またそういったファンドと同じくコーポレートガバナンスの向上を狙う投資会社としてJapan Actなども名が上がるでしょう。

Japan Act

 

Japan Act企業理念のページを見てもわかる通り、アクティビストの基本的な活動は企業価値の向上を目指しつつもリターンを狙っていくというものです。

通常の投資ファンドというのは投資手法や投資哲学はあるものの、あくまでもリターンありきで企業価値、ひいては社会における株式会社の存在をよりよいものにしていく、という考えは薄いと言えます。

一方でアクティビストはより大きな視野・視点を持ち、投資を通して企業・社会を変えていき、その先に自らのリターンを得る、というような考え方をしていることが多くなっています。

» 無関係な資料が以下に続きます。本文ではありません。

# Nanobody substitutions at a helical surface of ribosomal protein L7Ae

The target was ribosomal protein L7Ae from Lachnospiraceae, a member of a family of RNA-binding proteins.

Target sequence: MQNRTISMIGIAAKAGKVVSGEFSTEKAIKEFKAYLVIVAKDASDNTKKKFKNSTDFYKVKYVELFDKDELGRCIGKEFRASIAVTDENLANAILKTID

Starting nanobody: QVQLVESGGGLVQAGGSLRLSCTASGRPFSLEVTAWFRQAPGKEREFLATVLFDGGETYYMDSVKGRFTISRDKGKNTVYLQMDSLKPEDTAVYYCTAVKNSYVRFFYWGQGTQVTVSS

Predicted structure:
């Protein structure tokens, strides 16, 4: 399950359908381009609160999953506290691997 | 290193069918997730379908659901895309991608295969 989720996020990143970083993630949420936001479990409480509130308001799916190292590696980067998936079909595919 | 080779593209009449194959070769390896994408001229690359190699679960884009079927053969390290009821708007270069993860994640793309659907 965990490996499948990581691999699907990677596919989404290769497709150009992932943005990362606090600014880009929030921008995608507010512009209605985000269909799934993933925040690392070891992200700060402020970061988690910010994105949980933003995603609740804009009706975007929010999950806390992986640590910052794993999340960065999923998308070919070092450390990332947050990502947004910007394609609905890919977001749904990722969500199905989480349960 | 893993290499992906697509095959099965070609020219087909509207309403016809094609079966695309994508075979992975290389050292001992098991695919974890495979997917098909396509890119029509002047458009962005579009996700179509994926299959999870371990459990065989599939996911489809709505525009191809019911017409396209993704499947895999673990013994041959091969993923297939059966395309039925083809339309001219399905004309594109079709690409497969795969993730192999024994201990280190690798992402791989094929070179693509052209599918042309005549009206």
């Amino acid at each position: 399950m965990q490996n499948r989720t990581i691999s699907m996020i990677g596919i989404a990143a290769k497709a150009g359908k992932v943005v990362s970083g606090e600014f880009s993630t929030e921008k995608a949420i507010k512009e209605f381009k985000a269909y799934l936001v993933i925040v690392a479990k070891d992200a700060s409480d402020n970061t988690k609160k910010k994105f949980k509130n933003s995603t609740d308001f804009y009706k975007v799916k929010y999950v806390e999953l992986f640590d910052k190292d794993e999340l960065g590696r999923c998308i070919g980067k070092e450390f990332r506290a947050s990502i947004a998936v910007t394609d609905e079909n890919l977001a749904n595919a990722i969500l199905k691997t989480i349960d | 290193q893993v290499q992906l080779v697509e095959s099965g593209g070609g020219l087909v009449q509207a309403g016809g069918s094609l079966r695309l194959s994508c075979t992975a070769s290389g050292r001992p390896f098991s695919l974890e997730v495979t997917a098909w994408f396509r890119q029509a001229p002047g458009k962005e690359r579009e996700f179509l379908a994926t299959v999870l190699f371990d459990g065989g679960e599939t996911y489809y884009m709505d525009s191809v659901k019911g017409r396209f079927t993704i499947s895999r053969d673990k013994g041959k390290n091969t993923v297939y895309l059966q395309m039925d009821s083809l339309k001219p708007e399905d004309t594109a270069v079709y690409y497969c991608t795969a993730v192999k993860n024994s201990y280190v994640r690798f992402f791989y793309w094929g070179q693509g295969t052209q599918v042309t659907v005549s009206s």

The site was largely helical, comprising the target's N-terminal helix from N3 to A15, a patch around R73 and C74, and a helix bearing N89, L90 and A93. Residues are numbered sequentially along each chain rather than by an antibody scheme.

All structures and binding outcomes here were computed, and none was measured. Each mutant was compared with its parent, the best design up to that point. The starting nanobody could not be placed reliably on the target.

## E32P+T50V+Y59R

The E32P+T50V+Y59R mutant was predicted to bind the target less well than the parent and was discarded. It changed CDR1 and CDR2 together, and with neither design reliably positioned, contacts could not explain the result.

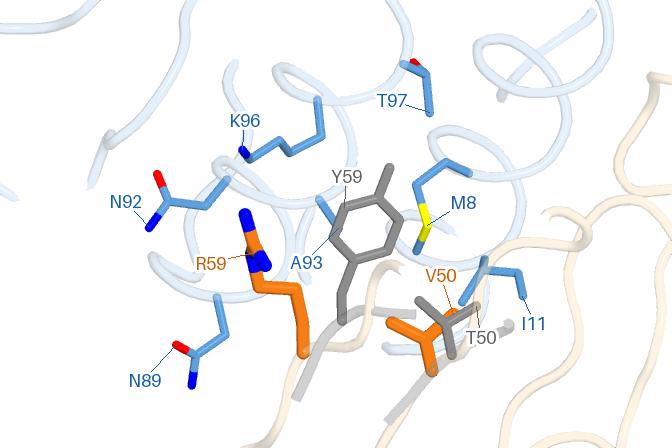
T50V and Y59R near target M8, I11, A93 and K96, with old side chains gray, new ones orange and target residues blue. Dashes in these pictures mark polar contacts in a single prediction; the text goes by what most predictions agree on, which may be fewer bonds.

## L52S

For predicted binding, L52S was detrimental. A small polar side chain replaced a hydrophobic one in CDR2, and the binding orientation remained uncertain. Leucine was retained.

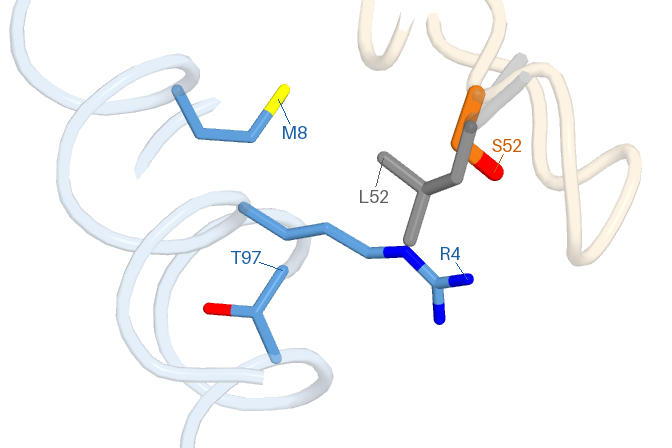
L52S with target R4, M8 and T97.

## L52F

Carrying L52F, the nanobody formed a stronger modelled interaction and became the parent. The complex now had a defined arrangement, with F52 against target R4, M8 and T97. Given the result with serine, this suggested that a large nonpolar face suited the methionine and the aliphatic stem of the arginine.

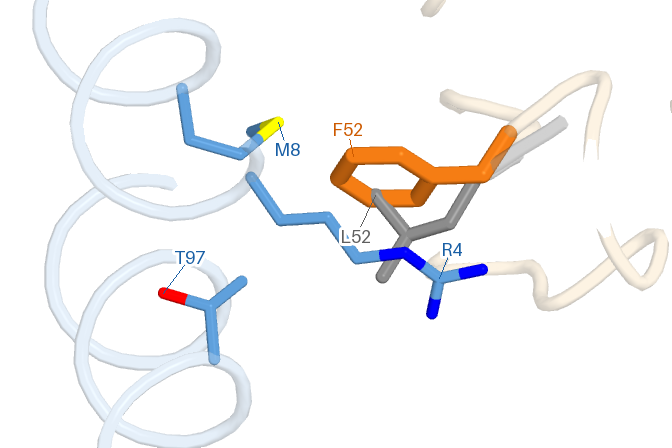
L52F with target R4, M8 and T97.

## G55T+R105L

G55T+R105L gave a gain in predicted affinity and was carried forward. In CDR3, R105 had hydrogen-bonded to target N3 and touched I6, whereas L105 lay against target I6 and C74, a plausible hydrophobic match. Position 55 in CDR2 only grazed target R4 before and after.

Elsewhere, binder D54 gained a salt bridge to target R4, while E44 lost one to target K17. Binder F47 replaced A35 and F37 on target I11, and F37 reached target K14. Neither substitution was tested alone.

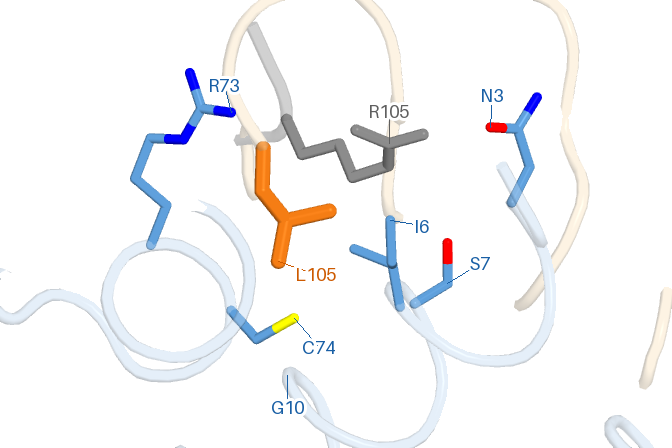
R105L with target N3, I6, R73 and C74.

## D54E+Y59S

このあたりは書き方次第で何とも言えるのですが、Japan Actのニュースのページを見てもわかるように、アクティビストとしての活動をしっかりと行っているかどうかというのは自社のリリースやニュースサイトでも多く報じられています。

短期売り抜けを狙っている投機的な動きを狙っているのかどうか、というのも大量保有報告書を確認すれば一瞬で分かってしまうことなので、資金力のある大口がどういった投資行動を行っているのか、というのは簡単にわかってしまうことなのです。

まとめ

ここまでアクティビスト(の株式保有・撤退)が株価に与える影響、アクティビストのメリット・デメリットについて見てきました。

最初にも書いたようにアクティビストの存在は株式市場にとって再び大きなものになってきつつあり、その存在感は年々強まってきています。

こういったアクティビストの投資行動を知ること、また彼らの投資理念を知ることが重要になってくると言えるでしょう。